To solve this puzzle, we had to use Kiwi ingenuity.

The closest translation of this New Zealand saying would be ‘thinking outside the box’.

As a result, the benefits we were seeing in our conventional workflows could also be applied to our implant cases.

Kiwi ingenuity – thinking outside the box

You can see in the series of images below, courtesy of Ashley Bryne, how we did this.

So now we had the benefits we were seeing with routine work and in our implant cases/combined cases.

  • Model made from the iTero scan where the scan body was situated in the dental implant

Next up – the use of Simplant imaging

What next? We were using Simplant for some of our implant cases,. But we felt we were still missing something.

So, with the help of Barry Chandler, we started to merge the pre-op intra oral scans with the Simplant planning.

It is my understanding that we were the first people to do this in the UK and possibly Europe.

An example of one of the first cases that we did this way is below, including the most recent images of the case.

This illustrates the power of guided surgery and constant improvement.

  • Itero scans added to the Simplant planning, by Barry Chandler circa December 2010

The sum of aggregation over the years

When we jump forward to where we are now, 12 years later, so much has changed with how we provide our implant dentistry.

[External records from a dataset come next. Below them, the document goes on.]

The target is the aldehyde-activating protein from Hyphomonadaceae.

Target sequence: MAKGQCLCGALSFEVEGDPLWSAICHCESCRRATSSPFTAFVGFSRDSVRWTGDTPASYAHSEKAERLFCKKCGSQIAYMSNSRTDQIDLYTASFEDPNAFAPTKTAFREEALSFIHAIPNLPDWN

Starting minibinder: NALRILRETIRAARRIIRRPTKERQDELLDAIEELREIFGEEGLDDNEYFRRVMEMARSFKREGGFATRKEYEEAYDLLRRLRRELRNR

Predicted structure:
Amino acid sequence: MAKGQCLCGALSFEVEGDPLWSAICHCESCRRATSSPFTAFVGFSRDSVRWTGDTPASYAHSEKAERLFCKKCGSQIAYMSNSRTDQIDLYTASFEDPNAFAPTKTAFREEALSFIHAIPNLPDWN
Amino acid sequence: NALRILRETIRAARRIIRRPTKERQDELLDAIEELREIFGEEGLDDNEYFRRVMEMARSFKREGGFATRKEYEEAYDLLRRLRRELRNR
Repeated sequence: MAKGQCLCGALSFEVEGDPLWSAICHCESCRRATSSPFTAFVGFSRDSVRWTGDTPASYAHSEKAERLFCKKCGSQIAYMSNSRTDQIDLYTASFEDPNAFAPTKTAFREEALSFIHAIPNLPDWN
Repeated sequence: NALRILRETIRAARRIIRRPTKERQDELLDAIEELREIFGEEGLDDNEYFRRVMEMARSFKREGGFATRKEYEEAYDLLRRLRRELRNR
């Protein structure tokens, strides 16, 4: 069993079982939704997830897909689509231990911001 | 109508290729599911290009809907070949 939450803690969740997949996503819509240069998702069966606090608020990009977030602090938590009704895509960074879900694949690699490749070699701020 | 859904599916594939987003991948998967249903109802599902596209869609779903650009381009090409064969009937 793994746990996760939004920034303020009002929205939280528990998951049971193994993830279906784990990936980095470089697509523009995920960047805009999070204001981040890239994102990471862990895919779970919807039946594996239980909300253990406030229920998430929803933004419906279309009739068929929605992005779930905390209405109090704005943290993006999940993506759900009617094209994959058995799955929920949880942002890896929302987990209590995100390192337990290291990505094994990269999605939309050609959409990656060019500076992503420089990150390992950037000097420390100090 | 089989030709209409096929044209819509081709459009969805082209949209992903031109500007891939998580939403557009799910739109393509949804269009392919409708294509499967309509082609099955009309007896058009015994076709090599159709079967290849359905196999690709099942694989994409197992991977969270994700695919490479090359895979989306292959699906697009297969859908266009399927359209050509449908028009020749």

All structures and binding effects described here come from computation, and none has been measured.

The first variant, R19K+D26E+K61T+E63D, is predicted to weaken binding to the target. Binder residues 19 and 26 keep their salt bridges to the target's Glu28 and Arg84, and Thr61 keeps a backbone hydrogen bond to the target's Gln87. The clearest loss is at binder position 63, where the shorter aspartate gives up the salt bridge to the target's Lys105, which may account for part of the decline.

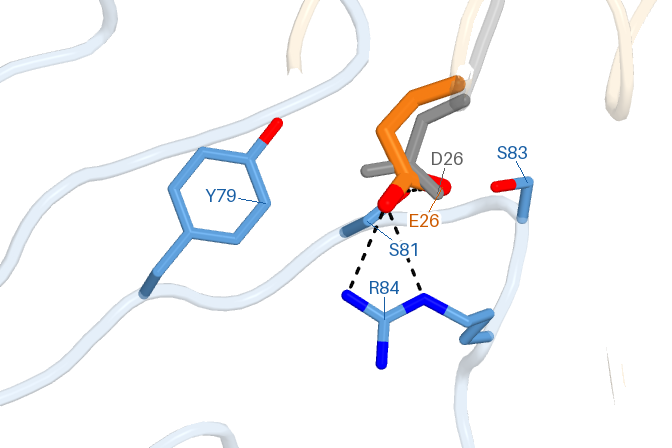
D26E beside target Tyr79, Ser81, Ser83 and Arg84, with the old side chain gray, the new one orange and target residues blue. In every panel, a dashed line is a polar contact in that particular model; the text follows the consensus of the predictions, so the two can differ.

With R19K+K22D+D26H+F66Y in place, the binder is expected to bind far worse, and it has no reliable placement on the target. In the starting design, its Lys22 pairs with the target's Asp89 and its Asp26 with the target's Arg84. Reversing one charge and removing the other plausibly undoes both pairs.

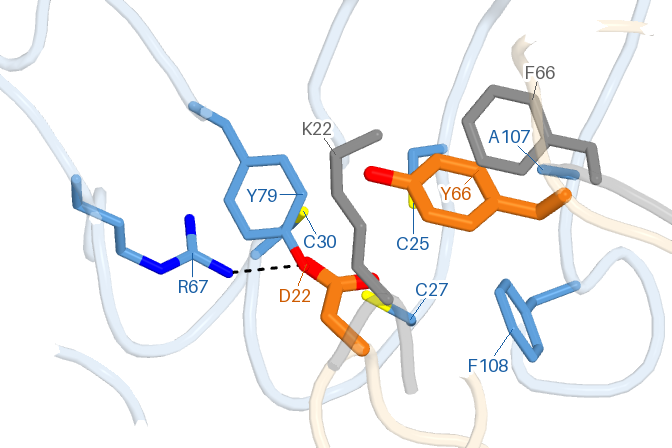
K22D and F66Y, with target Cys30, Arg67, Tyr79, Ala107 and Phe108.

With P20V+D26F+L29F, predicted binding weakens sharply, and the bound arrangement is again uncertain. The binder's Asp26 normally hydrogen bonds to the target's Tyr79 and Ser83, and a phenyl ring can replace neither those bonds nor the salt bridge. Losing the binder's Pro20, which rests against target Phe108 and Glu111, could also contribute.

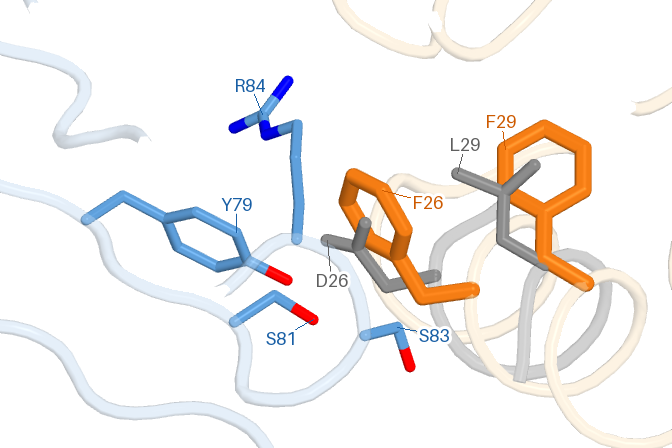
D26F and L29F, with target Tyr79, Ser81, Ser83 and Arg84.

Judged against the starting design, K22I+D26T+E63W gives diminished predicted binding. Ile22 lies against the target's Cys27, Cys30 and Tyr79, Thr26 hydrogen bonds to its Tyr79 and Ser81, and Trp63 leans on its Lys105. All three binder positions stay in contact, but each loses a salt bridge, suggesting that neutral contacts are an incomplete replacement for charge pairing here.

Dare I say it, this is the sum of the aggregation over the years of all of our marginal gains.

Here is a more recent case…

  • A difficult clinical situation with a high smile line, patient with high expectations and a failing upper left central incisor
    A difficult clinical situation with a high smile line, patient with high expectations and a failing upper left central incisor

Not only have we honed our techniques and are using the better, modern equipment available to us, but our systems and processes allow us to work smarter, not harder.

In turn, this leaves us time to focus on working on the next one per cent improvement.